## Task description
This task calls for the lines below starting at the one containing "User: What happens" and ending at the one containing "User: What comes", repeated exactly with both ends kept and pictures left out.

## Records shown
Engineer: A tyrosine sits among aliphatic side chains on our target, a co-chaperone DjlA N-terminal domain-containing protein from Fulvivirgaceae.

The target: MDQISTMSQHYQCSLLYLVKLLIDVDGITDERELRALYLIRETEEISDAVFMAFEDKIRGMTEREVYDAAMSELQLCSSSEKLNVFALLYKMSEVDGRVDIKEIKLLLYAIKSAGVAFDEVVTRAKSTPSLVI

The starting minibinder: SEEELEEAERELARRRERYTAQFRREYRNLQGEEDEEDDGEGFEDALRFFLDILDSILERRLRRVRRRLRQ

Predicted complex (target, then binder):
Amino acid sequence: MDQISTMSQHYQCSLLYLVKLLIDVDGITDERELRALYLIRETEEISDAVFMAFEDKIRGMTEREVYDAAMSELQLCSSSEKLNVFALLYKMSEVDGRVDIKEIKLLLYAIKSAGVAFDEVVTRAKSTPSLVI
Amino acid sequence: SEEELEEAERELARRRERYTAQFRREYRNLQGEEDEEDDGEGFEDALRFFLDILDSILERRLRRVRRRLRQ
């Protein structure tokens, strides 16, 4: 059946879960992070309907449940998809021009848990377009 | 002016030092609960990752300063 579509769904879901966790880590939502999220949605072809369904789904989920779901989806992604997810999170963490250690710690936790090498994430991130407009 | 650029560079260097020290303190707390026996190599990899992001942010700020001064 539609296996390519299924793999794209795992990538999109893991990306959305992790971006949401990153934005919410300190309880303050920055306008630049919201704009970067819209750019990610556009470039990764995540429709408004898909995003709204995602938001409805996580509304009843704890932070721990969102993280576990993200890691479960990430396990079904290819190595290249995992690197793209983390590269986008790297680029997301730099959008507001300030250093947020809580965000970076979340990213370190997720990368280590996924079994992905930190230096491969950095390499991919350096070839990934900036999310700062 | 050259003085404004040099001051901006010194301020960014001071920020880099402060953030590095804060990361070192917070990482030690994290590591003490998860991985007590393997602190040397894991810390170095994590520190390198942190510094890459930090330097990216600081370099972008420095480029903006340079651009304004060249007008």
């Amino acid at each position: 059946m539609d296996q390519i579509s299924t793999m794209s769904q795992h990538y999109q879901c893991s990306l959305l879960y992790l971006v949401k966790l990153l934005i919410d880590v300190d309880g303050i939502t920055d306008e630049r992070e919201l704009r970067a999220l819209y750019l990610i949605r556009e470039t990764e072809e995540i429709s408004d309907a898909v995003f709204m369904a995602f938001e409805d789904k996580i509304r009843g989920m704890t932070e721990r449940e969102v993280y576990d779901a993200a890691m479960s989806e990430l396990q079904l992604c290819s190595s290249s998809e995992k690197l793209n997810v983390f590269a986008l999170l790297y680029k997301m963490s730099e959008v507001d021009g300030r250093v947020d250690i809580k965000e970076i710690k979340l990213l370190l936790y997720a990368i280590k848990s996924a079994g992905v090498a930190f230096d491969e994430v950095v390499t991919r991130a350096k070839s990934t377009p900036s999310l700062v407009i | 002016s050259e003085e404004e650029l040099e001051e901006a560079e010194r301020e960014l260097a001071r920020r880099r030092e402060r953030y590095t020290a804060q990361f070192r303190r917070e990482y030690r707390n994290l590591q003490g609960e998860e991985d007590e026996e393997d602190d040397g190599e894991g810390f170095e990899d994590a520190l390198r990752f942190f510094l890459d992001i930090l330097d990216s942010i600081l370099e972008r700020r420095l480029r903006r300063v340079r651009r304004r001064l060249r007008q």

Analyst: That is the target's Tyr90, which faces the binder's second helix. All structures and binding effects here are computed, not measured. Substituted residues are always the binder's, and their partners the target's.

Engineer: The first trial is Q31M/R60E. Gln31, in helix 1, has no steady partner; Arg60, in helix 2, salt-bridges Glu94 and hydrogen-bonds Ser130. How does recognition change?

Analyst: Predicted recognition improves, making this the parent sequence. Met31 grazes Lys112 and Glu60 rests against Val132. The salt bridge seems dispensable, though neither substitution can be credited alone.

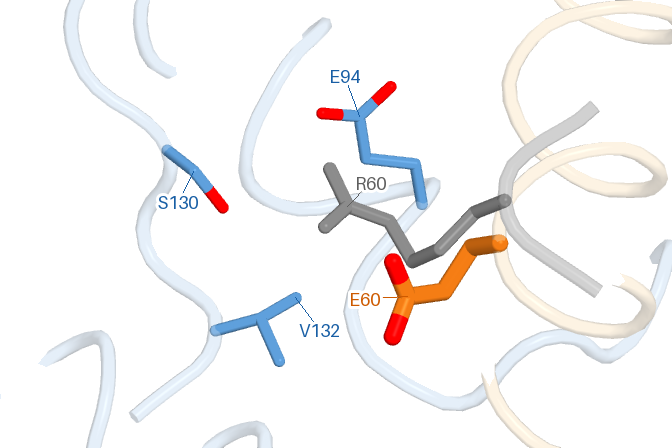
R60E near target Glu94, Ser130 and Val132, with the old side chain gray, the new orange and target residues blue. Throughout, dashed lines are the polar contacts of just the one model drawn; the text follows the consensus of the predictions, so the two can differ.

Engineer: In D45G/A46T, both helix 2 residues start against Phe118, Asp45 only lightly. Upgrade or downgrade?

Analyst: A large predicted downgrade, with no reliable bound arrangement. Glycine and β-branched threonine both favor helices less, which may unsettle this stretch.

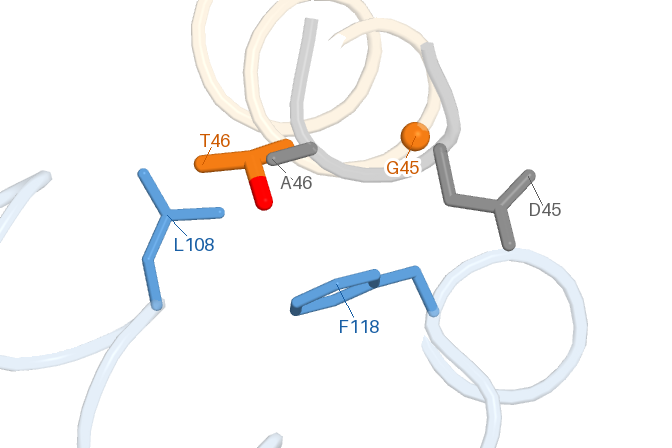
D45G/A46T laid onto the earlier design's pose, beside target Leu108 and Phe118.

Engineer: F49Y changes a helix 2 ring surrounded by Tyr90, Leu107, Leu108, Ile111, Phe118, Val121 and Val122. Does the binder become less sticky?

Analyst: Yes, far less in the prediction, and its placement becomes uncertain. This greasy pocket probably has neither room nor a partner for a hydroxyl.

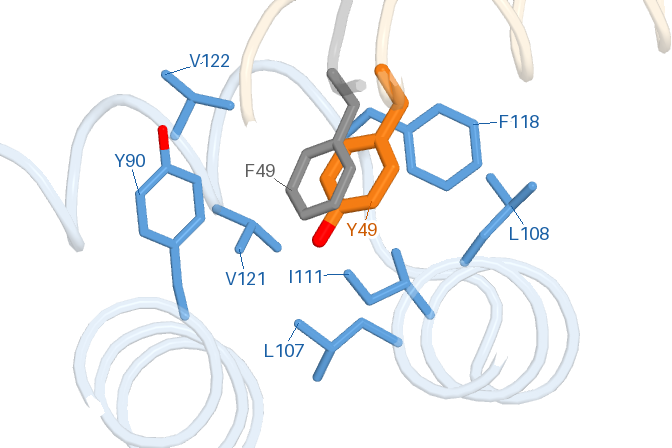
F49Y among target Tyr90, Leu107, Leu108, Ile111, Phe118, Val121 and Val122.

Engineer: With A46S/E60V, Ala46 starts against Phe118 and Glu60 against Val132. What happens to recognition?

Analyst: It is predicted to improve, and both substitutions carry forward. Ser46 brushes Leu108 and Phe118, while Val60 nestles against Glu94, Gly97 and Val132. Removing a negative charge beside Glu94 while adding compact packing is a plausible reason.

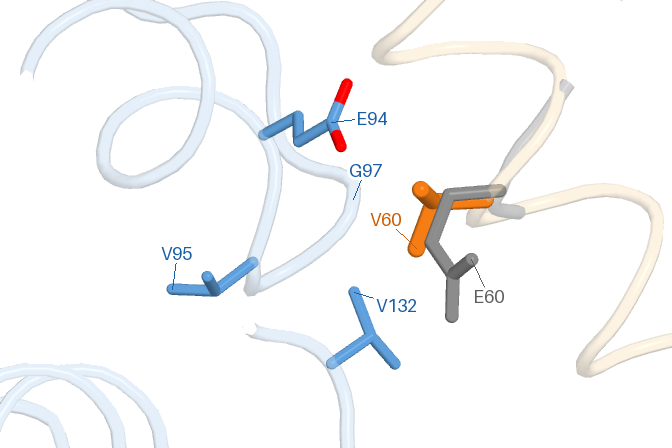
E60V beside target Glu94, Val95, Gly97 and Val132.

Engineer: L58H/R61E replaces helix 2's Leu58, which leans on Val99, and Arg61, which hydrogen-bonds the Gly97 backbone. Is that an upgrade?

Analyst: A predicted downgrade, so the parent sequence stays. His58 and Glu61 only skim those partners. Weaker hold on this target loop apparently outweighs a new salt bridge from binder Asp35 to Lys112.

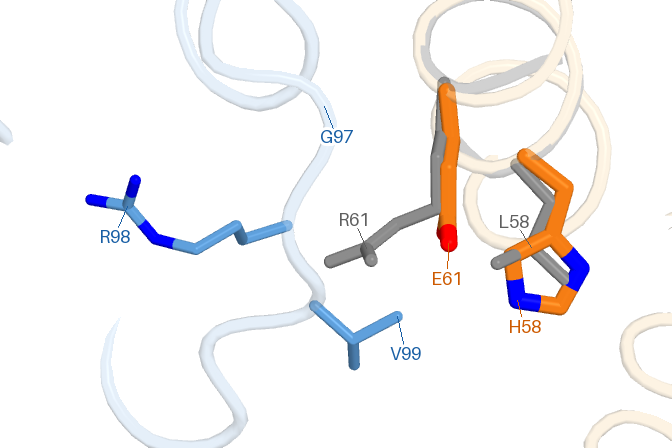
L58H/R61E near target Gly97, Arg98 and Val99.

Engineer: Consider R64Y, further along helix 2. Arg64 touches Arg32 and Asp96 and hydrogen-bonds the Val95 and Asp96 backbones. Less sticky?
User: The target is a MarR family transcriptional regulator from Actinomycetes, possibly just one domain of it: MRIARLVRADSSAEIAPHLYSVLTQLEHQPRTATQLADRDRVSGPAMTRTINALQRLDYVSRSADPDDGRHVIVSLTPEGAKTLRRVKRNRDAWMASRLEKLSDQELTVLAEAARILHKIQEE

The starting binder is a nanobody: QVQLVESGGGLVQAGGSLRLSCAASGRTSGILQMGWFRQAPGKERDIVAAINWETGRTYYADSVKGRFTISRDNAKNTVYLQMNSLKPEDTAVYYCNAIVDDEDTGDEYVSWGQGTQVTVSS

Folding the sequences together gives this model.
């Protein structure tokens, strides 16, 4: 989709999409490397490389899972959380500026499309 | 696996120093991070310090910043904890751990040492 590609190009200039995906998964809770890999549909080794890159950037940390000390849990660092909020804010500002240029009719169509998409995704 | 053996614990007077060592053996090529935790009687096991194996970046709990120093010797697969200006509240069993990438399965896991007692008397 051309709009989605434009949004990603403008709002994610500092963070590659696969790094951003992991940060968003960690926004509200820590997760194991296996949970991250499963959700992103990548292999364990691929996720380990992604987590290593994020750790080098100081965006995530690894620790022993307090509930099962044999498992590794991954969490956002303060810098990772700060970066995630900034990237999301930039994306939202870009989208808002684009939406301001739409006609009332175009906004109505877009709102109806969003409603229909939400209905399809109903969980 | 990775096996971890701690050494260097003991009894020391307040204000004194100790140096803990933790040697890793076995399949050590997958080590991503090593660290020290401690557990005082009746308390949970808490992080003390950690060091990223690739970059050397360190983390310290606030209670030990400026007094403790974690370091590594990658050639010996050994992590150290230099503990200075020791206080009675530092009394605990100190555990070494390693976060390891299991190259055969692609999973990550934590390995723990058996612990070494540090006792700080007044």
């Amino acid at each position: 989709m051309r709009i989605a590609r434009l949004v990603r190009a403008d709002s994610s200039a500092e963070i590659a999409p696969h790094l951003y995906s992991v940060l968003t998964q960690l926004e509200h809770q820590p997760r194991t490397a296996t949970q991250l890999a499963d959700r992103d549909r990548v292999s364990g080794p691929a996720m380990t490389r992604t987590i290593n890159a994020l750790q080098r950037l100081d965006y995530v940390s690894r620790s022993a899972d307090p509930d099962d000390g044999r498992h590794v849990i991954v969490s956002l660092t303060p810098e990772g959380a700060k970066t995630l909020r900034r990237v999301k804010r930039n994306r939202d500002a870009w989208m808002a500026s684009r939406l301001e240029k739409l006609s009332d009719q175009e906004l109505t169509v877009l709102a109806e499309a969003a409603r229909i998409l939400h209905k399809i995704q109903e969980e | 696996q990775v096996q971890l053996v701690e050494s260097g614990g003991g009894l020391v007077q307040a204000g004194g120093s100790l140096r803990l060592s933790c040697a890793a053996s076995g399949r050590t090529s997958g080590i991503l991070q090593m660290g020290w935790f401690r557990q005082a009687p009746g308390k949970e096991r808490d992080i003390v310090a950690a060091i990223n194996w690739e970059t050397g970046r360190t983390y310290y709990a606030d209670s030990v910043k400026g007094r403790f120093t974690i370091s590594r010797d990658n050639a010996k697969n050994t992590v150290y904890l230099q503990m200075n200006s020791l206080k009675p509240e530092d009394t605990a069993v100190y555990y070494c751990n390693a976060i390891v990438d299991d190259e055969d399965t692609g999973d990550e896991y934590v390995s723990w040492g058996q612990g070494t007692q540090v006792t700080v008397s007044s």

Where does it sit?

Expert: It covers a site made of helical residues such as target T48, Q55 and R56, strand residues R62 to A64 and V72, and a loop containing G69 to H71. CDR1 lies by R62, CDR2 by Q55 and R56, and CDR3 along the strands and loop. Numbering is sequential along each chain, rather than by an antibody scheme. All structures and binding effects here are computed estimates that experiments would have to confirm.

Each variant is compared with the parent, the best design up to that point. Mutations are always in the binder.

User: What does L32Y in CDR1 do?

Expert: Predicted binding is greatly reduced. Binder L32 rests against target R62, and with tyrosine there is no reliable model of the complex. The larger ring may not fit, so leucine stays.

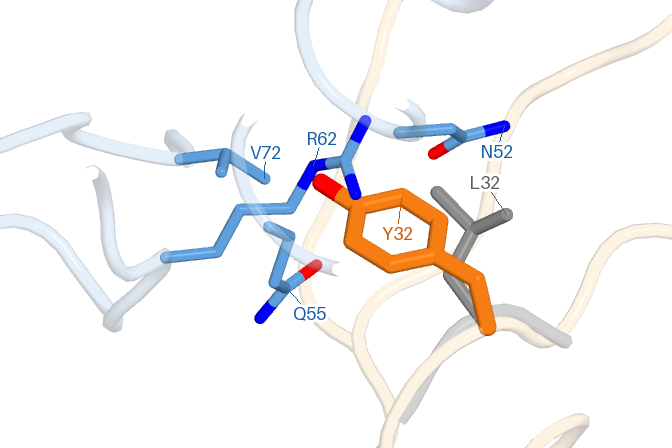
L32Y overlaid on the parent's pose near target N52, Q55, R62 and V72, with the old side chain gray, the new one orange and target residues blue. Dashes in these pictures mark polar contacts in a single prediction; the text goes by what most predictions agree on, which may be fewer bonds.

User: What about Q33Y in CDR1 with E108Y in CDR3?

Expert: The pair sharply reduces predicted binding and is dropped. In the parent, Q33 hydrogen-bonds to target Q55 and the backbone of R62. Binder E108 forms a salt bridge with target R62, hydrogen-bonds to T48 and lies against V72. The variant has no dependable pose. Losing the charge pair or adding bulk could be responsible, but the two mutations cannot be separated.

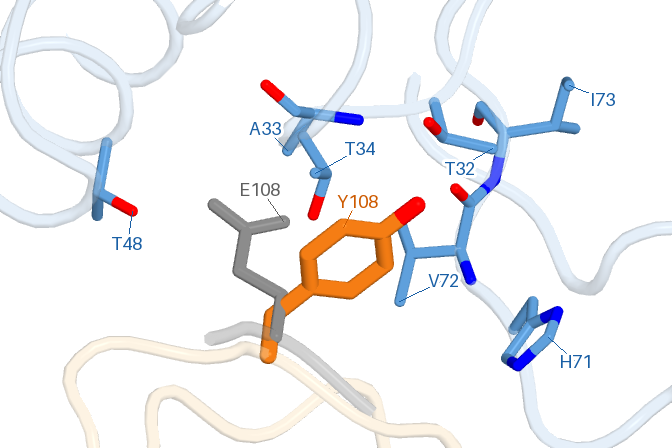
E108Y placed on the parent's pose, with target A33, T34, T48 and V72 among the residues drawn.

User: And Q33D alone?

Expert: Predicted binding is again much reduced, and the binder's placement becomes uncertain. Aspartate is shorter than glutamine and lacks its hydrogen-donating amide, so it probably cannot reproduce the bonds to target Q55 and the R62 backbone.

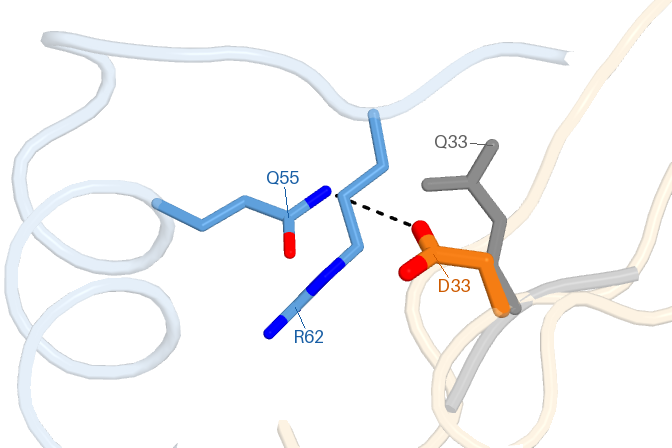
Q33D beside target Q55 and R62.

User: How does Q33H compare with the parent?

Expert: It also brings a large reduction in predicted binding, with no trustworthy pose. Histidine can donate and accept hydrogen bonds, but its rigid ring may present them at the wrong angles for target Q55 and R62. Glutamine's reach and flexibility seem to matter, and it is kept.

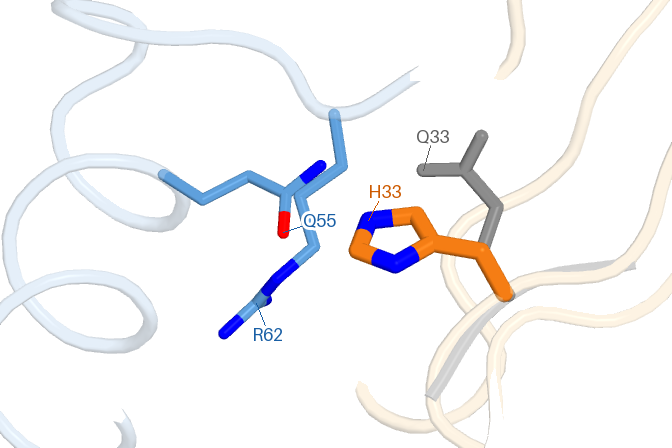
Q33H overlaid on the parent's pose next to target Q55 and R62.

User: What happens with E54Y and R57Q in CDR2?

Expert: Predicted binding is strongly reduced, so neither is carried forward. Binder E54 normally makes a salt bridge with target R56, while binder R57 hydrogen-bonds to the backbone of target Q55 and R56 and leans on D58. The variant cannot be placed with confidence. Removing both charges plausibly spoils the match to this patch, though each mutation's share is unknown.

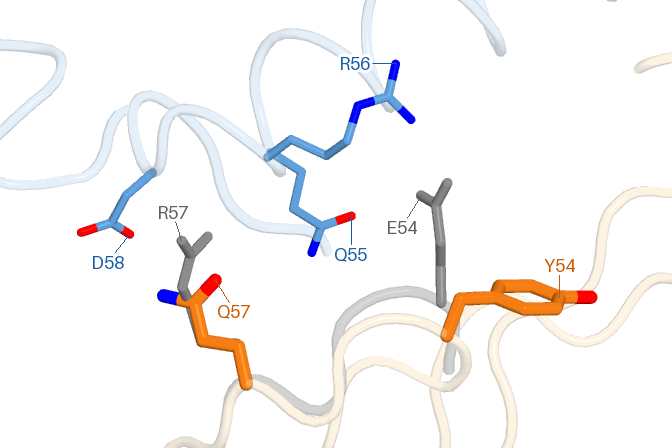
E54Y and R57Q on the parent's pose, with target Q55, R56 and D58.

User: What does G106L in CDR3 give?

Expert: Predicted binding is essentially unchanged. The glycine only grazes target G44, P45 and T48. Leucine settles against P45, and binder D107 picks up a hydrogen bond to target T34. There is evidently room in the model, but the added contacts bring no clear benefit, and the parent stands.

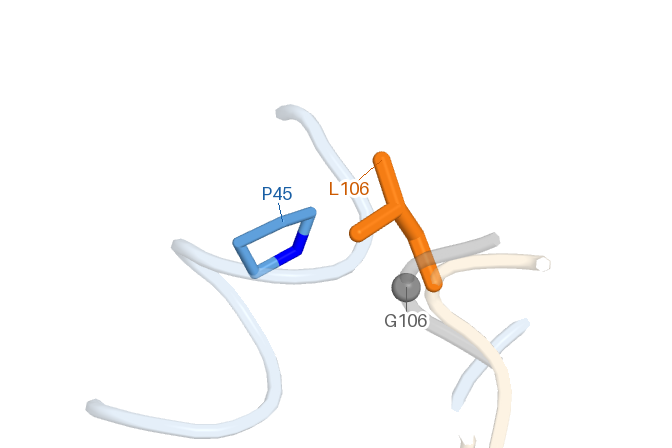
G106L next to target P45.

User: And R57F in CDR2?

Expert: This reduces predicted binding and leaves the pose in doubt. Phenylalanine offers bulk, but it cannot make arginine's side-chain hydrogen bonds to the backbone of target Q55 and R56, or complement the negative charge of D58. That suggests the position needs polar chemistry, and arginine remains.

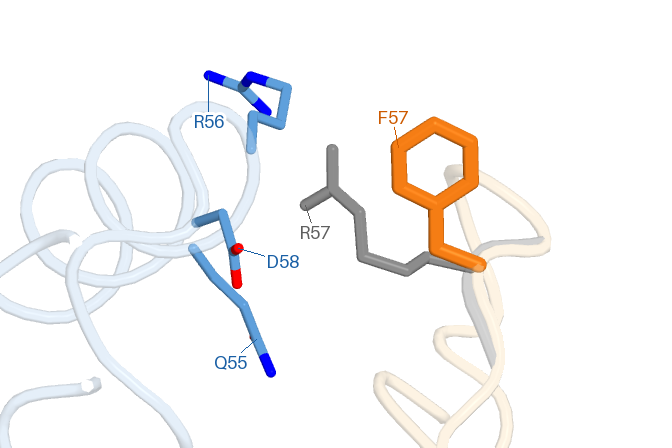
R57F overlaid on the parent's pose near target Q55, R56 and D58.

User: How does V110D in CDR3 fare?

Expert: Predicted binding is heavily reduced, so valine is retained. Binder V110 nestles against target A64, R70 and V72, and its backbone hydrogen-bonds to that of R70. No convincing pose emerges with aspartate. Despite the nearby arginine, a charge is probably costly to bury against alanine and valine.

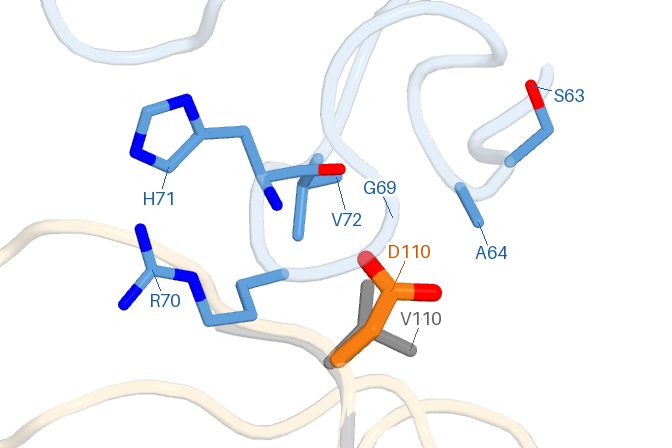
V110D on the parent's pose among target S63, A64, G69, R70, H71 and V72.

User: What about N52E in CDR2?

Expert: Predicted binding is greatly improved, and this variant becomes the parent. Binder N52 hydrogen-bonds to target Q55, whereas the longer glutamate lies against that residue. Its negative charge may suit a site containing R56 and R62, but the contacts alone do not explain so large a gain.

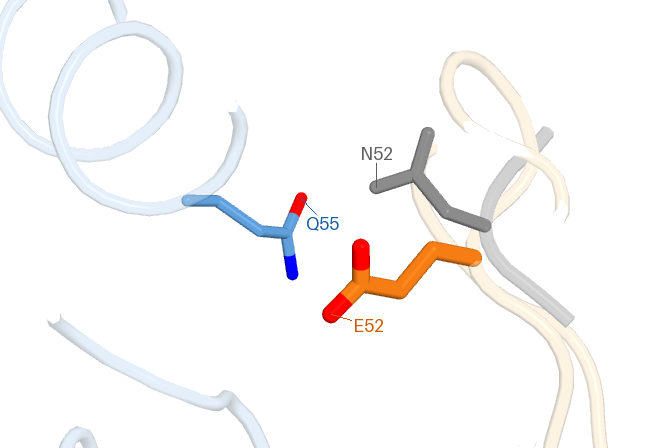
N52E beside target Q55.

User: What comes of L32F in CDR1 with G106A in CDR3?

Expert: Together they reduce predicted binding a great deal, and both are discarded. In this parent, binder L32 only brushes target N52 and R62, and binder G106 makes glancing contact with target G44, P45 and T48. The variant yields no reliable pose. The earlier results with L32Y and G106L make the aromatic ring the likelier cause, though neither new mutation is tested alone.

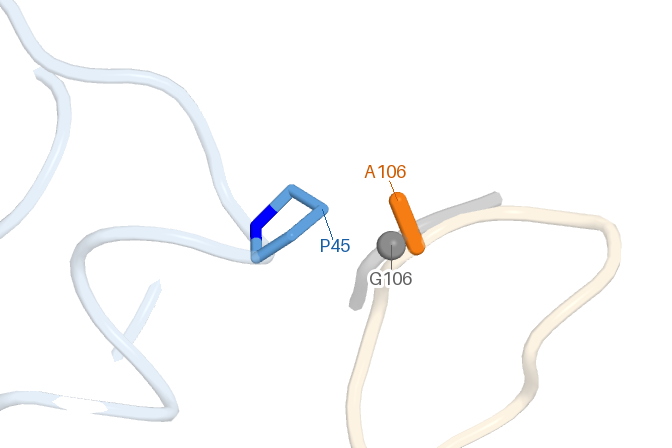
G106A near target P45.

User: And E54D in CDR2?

## Reply to the task
User: What happens with E54Y and R57Q in CDR2?

Expert: Predicted binding is strongly reduced, so neither is carried forward. Binder E54 normally makes a salt bridge with target R56, while binder R57 hydrogen-bonds to the backbone of target Q55 and R56 and leans on D58. The variant cannot be placed with confidence. Removing both charges plausibly spoils the match to this patch, though each mutation's share is unknown.

E54Y and R57Q on the parent's pose, with target Q55, R56 and D58.

User: What does G106L in CDR3 give?

Expert: Predicted binding is essentially unchanged. The glycine only grazes target G44, P45 and T48. Leucine settles against P45, and binder D107 picks up a hydrogen bond to target T34. There is evidently room in the model, but the added contacts bring no clear benefit, and the parent stands.

G106L next to target P45.

User: And R57F in CDR2?

Expert: This reduces predicted binding and leaves the pose in doubt. Phenylalanine offers bulk, but it cannot make arginine's side-chain hydrogen bonds to the backbone of target Q55 and R56, or complement the negative charge of D58. That suggests the position needs polar chemistry, and arginine remains.

R57F overlaid on the parent's pose near target Q55, R56 and D58.

User: How does V110D in CDR3 fare?

Expert: Predicted binding is heavily reduced, so valine is retained. Binder V110 nestles against target A64, R70 and V72, and its backbone hydrogen-bonds to that of R70. No convincing pose emerges with aspartate. Despite the nearby arginine, a charge is probably costly to bury against alanine and valine.

V110D on the parent's pose among target S63, A64, G69, R70, H71 and V72.

User: What about N52E in CDR2?

Expert: Predicted binding is greatly improved, and this variant becomes the parent. Binder N52 hydrogen-bonds to target Q55, whereas the longer glutamate lies against that residue. Its negative charge may suit a site containing R56 and R62, but the contacts alone do not explain so large a gain.

N52E beside target Q55.

User: What comes of L32F in CDR1 with G106A in CDR3?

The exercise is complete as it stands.